A PhD is a title, not a testament to excellence. It does not guarantee expertise, curiosity, or integrity. What truly defines a scientist is the depth of their thinking, the rigor of their work, and the values they uphold. In the end, it is not the letters after a name that matter most, but the substance behind them.

We’d love to hear a story of resilience from your journey.
During my graduate studies, I had to start my research over not once, not twice, but four separate times. Each time felt like a gut punch just as I was beginning to find my footing.
My first lab dissolved without warning, forcing me to find a new advisor. In the next lab, I was placed on a project only to be removed from it without explanation. Then, on my third project, the instrument I depended on to collect more than two-thirds of my data broke beyond repair. Eventually, I landed on the project that became my dissertation, but each setback meant starting from scratch. Years of work vanished, never published or even acknowledged in my dissertation.
It was exhausting, frustrating, and at times utterly crushing.
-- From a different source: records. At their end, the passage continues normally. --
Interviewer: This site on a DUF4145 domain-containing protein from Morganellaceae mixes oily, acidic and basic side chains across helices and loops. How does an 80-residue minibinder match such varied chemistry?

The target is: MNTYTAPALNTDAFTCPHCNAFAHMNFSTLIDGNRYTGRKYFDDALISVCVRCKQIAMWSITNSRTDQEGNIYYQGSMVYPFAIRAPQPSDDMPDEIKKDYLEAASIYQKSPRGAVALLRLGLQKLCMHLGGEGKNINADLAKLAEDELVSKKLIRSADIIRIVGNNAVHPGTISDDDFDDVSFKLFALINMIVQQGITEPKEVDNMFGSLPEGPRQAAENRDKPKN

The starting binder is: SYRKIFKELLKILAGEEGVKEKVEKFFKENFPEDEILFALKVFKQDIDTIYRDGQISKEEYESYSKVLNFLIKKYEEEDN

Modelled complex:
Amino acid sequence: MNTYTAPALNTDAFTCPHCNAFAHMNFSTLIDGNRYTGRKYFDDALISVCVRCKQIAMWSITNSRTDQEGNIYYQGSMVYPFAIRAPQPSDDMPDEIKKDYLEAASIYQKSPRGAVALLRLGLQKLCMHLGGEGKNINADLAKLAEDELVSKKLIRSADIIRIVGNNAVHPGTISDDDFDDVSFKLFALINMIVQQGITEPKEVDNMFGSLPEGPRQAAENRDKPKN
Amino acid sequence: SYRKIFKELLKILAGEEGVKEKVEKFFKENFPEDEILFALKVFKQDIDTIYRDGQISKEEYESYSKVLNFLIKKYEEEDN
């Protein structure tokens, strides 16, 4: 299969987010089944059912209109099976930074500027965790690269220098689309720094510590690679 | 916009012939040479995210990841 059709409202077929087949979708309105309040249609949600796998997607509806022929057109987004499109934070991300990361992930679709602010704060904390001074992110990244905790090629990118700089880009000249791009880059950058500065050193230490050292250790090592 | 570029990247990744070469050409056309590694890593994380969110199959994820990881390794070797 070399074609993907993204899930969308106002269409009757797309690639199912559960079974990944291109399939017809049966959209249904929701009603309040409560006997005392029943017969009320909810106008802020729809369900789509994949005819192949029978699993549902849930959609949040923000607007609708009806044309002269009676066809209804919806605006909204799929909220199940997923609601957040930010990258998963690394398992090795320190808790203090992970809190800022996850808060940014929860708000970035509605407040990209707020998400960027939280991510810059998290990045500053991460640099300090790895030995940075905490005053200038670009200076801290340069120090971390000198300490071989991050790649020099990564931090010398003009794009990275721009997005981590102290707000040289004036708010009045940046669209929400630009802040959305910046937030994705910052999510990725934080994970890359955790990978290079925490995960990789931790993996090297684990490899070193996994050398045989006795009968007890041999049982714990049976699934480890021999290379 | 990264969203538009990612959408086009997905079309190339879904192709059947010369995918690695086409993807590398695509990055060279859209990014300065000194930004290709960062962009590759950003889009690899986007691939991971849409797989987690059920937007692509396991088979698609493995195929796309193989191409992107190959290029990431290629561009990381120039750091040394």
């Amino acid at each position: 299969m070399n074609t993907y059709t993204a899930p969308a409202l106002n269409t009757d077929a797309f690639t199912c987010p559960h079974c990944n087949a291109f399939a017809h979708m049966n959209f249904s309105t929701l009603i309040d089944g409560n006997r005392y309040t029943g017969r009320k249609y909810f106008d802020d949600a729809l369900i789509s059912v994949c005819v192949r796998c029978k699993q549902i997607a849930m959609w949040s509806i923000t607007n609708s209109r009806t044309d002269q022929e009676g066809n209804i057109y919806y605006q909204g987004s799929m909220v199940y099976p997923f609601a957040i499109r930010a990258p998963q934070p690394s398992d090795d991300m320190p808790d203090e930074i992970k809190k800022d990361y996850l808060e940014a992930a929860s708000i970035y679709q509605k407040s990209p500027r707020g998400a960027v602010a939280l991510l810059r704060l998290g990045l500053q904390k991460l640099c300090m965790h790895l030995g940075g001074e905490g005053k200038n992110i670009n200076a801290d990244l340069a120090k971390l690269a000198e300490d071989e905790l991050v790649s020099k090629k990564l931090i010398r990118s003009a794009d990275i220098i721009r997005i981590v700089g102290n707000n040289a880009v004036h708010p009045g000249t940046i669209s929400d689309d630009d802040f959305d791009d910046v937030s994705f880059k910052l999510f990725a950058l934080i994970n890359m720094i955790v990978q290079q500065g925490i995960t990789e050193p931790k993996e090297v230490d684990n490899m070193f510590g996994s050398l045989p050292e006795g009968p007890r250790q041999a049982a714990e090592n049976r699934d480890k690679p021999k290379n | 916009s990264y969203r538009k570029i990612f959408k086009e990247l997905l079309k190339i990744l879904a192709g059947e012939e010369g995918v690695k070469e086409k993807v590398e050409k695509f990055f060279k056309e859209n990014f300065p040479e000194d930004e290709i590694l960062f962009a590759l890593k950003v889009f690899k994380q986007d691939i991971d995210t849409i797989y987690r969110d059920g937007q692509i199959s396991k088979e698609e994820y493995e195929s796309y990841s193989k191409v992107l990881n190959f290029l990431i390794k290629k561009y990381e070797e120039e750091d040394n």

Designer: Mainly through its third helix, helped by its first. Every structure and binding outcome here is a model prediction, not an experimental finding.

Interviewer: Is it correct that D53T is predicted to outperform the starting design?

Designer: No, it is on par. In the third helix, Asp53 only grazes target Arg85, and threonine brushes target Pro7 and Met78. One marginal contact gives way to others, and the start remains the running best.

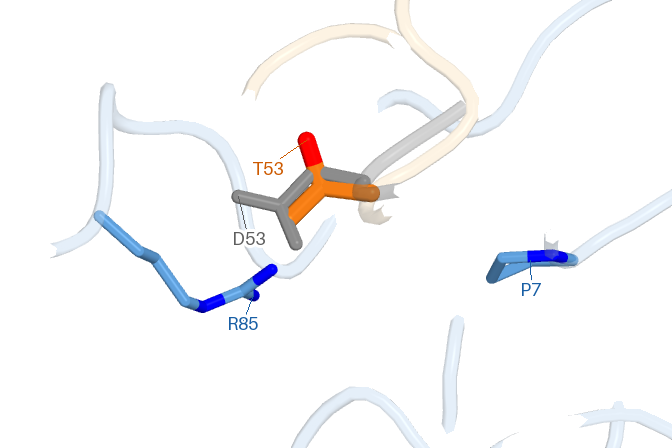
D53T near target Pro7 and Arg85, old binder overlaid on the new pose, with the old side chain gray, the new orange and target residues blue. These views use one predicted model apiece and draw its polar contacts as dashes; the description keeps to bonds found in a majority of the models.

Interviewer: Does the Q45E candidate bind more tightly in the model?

But from the moment I decided to pursue a PhD, I had made up my mind that the only way out was through. Quitting wasn’t an option because there was no plan B. I was determined to leave ODU with what I came for by any means necessary. I waged all-out war on every obstacle in my path. I showed up to the lab tired, broken, and worn down. I showed up when my body screamed for rest. I showed up through the doubt, the frustration, and the tears no one else saw.
Resilience, in my experience, is often painful, quietly endured, and rarely acknowledged. It’s the silent choice to do the hard thing day after day, even when the path is unfair, the obstacles unnecessary, and every step forward feels like a battle. This quiet but unyielding commitment carried me through graduate school and remains the foundation of my strength today.